I volunteered at NARA (remotely, of course*) for a few decades. The very fragility of the records would demand that they be preserved. The Archives would sanitize the records, it's SOP. The voices of the past deserve to be heard. *Only a lunatic or a government employee lives in DC.
Very interesting. I really want to know how the NARA sanetizes paper/lacquer/acetate records. Do they use something like a Keith Monk machine to suck dirt out of the groove? I have been looking into getting something like an okki nokki ONE for cleaning. I assume paper records are too delicate to clean with any kind of liquid.
They would digitize them for online users, they wouldn't sanitize them for the archives. Yeah, don't get wood pulp wet. Do you have a scanner, or a cell phone?
I got an Epson V750 Pro and Nikon Z6 II I could employ for scanning/photography. I wonder if a HQ scan could be used to digitally extract the sound contents of the groove. It would be 2D.

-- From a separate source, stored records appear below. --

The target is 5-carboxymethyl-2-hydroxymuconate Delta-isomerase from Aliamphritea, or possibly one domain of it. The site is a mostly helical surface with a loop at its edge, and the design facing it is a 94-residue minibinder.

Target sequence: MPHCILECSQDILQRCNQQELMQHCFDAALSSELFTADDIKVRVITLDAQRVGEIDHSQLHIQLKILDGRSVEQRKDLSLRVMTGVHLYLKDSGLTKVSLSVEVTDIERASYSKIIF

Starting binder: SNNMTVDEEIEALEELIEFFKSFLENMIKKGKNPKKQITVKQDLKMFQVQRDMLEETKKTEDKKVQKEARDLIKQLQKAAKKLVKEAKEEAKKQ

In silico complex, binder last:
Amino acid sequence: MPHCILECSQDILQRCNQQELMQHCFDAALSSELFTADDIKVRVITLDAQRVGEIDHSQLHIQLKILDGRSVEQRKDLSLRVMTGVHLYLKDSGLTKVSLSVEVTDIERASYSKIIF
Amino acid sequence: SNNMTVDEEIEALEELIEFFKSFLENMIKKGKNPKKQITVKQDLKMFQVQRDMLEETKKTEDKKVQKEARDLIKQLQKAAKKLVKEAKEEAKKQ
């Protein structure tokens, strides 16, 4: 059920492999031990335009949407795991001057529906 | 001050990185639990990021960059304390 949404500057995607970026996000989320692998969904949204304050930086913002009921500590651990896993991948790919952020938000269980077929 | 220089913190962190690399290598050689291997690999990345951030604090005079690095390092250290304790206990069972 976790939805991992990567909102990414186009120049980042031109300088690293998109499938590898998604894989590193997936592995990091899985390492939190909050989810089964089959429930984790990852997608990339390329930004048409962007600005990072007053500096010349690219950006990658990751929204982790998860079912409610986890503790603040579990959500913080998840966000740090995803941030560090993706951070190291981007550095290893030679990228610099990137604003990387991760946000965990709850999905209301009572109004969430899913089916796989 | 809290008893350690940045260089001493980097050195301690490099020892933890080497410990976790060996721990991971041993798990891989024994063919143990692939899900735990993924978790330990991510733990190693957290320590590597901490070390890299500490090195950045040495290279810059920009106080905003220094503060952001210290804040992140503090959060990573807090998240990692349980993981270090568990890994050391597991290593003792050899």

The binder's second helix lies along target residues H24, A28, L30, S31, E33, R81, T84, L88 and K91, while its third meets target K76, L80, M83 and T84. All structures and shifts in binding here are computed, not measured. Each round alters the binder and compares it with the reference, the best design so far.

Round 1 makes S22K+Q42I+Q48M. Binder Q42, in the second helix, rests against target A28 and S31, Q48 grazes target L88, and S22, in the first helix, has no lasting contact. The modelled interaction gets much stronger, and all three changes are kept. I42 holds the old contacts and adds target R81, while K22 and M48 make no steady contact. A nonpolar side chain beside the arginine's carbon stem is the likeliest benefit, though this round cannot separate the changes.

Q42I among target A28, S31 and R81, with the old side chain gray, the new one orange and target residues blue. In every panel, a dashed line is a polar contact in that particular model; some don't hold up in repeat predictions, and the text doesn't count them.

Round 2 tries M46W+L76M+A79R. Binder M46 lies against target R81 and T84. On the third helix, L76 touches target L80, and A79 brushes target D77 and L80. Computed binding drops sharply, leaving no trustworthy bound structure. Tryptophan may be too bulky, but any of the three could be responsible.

Nope. I don't know the current policies at NARA, but the simplest thing would be to let them do the copying. Second would be to find a friendly college history dept. and see if they can pitch in. Purdue had (has?) really cool toys.
I've got equipment to play back 78rpm records, got several 78 styli too and stereo/mono cartridges. How does the NARA prepare records before digitization?

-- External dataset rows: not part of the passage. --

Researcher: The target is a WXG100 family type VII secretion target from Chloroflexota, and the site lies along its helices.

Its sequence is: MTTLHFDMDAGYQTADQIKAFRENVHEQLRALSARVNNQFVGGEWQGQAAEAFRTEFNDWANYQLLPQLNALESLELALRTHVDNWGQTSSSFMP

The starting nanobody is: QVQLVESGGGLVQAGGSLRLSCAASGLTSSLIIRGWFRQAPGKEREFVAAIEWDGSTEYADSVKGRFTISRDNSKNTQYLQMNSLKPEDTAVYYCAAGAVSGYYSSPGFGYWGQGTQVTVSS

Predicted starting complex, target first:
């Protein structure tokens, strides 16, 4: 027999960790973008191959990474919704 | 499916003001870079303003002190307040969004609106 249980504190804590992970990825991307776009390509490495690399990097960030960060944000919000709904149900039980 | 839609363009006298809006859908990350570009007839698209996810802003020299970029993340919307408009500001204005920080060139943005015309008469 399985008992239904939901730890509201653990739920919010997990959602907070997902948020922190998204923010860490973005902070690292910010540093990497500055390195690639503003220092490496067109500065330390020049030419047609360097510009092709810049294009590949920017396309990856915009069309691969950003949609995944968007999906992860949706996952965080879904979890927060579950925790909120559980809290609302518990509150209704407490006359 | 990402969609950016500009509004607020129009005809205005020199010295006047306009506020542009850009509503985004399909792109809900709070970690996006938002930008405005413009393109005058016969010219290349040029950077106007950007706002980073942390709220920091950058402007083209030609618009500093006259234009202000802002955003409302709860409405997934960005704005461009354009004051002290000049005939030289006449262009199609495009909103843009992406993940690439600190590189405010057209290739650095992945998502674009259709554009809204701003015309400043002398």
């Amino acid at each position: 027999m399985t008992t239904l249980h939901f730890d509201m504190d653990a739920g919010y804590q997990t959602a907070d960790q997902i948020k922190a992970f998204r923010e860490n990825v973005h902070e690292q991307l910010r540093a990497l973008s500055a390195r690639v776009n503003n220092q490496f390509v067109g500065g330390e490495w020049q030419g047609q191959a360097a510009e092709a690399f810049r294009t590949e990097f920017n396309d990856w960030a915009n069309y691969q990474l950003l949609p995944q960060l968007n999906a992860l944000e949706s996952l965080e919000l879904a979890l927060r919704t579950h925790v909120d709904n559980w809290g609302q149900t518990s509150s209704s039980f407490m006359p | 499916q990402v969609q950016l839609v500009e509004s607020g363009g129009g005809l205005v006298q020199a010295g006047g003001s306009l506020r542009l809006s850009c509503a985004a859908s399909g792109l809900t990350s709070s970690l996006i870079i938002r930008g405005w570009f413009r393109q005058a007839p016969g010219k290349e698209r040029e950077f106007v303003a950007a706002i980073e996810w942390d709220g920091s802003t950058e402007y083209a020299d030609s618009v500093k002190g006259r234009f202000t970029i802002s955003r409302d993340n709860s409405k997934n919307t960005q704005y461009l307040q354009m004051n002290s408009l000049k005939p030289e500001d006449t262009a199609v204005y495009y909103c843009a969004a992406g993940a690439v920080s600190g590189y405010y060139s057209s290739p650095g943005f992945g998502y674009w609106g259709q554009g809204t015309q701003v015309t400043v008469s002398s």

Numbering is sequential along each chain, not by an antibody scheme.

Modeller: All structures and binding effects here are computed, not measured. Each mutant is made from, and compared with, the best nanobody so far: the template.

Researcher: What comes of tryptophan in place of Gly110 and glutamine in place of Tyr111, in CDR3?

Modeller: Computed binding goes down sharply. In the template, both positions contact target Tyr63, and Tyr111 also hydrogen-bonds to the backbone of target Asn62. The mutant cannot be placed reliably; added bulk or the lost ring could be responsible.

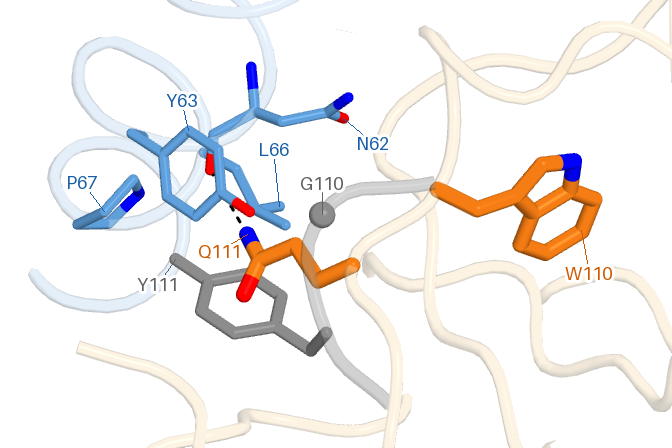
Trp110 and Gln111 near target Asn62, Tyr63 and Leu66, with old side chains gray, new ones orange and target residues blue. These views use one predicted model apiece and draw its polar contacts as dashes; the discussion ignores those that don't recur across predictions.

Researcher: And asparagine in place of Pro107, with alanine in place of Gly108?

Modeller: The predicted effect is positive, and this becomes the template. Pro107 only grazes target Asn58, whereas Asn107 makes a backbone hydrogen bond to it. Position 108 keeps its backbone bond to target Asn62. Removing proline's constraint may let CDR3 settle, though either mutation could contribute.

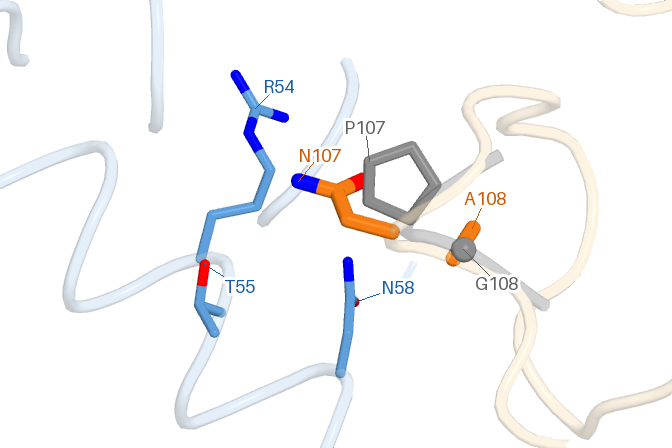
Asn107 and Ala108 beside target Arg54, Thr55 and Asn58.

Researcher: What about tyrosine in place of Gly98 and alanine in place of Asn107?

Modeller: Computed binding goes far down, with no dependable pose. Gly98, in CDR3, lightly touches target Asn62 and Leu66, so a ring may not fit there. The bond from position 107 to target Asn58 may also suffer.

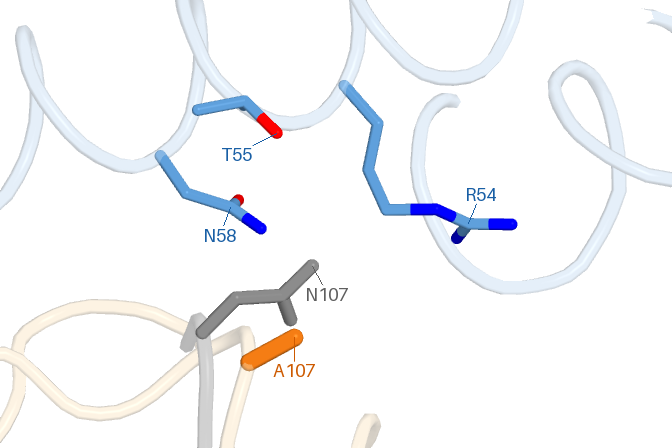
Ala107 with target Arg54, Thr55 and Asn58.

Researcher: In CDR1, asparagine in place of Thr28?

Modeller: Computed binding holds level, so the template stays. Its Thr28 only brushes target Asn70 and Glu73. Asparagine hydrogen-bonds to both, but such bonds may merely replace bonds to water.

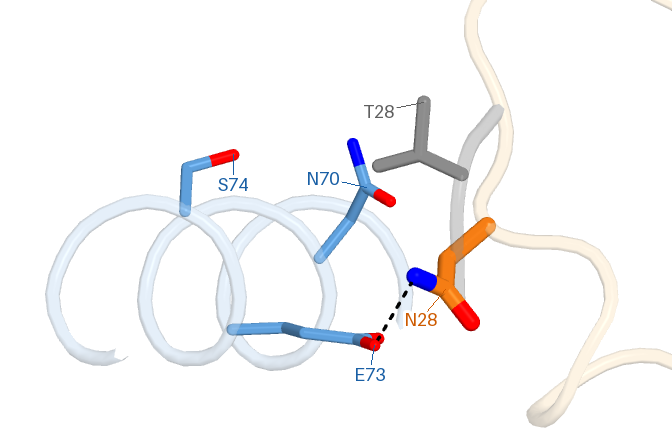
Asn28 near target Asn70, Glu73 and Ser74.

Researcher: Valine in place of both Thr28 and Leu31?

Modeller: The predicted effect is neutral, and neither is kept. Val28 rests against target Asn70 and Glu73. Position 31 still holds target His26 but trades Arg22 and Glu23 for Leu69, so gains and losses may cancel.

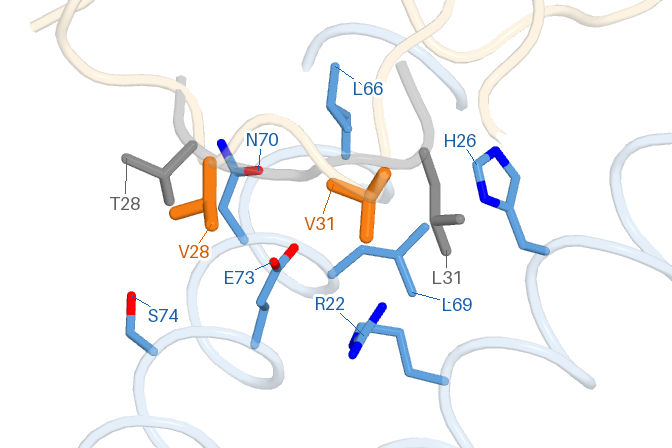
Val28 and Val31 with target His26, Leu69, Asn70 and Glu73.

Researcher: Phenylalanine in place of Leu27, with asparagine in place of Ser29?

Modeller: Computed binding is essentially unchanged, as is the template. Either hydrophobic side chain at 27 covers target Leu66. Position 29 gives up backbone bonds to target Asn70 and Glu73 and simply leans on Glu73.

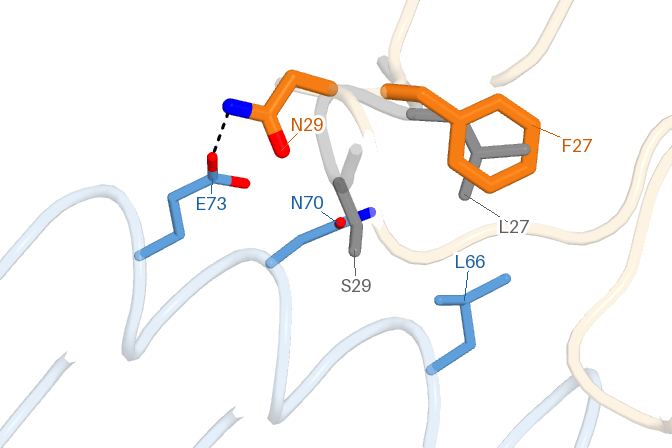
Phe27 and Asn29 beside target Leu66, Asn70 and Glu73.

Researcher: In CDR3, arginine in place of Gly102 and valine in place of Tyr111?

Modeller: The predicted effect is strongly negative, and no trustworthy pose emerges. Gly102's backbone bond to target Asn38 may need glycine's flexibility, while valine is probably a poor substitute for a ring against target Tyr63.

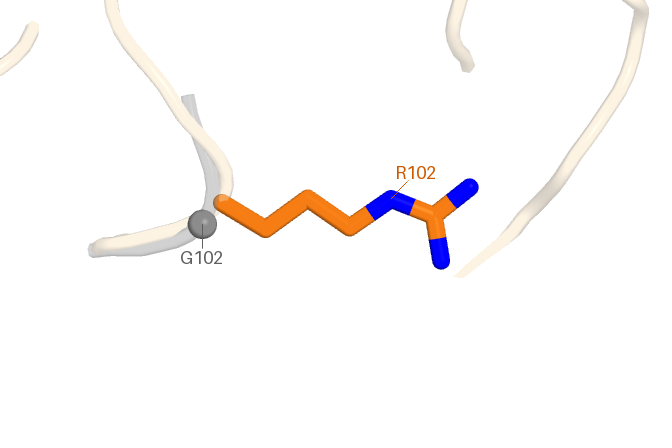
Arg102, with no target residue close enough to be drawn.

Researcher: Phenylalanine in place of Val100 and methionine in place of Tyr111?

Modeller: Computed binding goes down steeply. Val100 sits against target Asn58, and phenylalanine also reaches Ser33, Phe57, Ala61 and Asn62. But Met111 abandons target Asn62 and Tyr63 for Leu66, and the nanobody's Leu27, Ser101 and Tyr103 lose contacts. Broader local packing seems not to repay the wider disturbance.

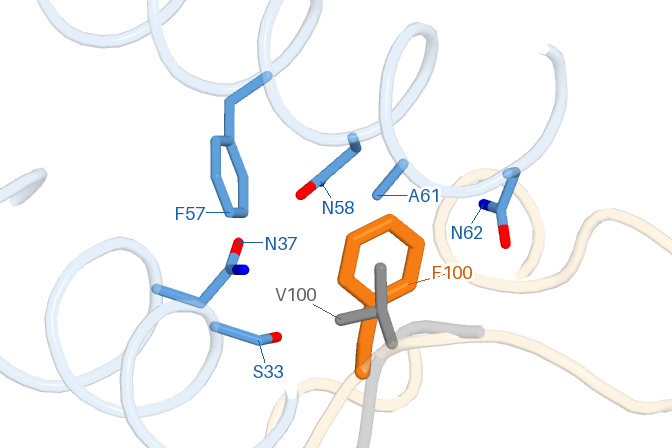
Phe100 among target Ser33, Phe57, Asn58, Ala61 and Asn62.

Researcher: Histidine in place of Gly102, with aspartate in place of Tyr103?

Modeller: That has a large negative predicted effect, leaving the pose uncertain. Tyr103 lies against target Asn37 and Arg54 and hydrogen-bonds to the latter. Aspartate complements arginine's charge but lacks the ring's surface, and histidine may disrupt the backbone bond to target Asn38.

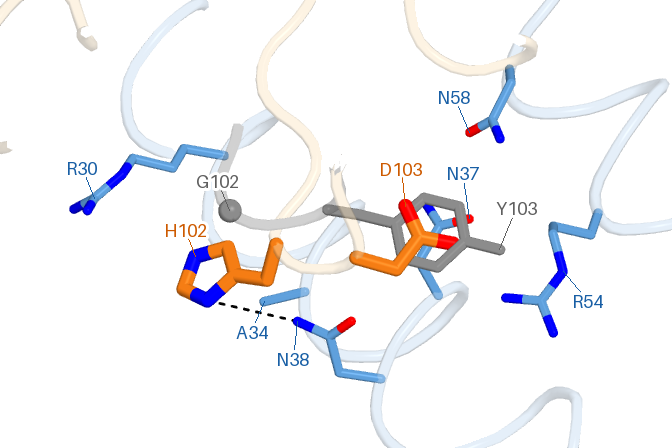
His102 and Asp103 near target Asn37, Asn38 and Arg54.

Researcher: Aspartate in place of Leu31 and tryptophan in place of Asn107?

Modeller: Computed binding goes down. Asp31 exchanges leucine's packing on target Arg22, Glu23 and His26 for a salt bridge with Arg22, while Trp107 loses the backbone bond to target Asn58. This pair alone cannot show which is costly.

Digitized several records, here is an example of one: A message From your man in service 1 – Google Drive Sounds like early 40's
Sweet. If you want to edit out the personal information: MP3 Cutter Online & Free — Cut Audio of any Format — Clideo
I can use audacity or davinci resolve for that. What would be the best way to go about doing that? some kind of tone to cover the sound, cutting it out with or without silence? 3 more audio files have been added, each encompassing one side of a record.
Anything you record over that segment will do. I use a low but audible tone that isn't jarring. Be sure to include an explanation of the gaps.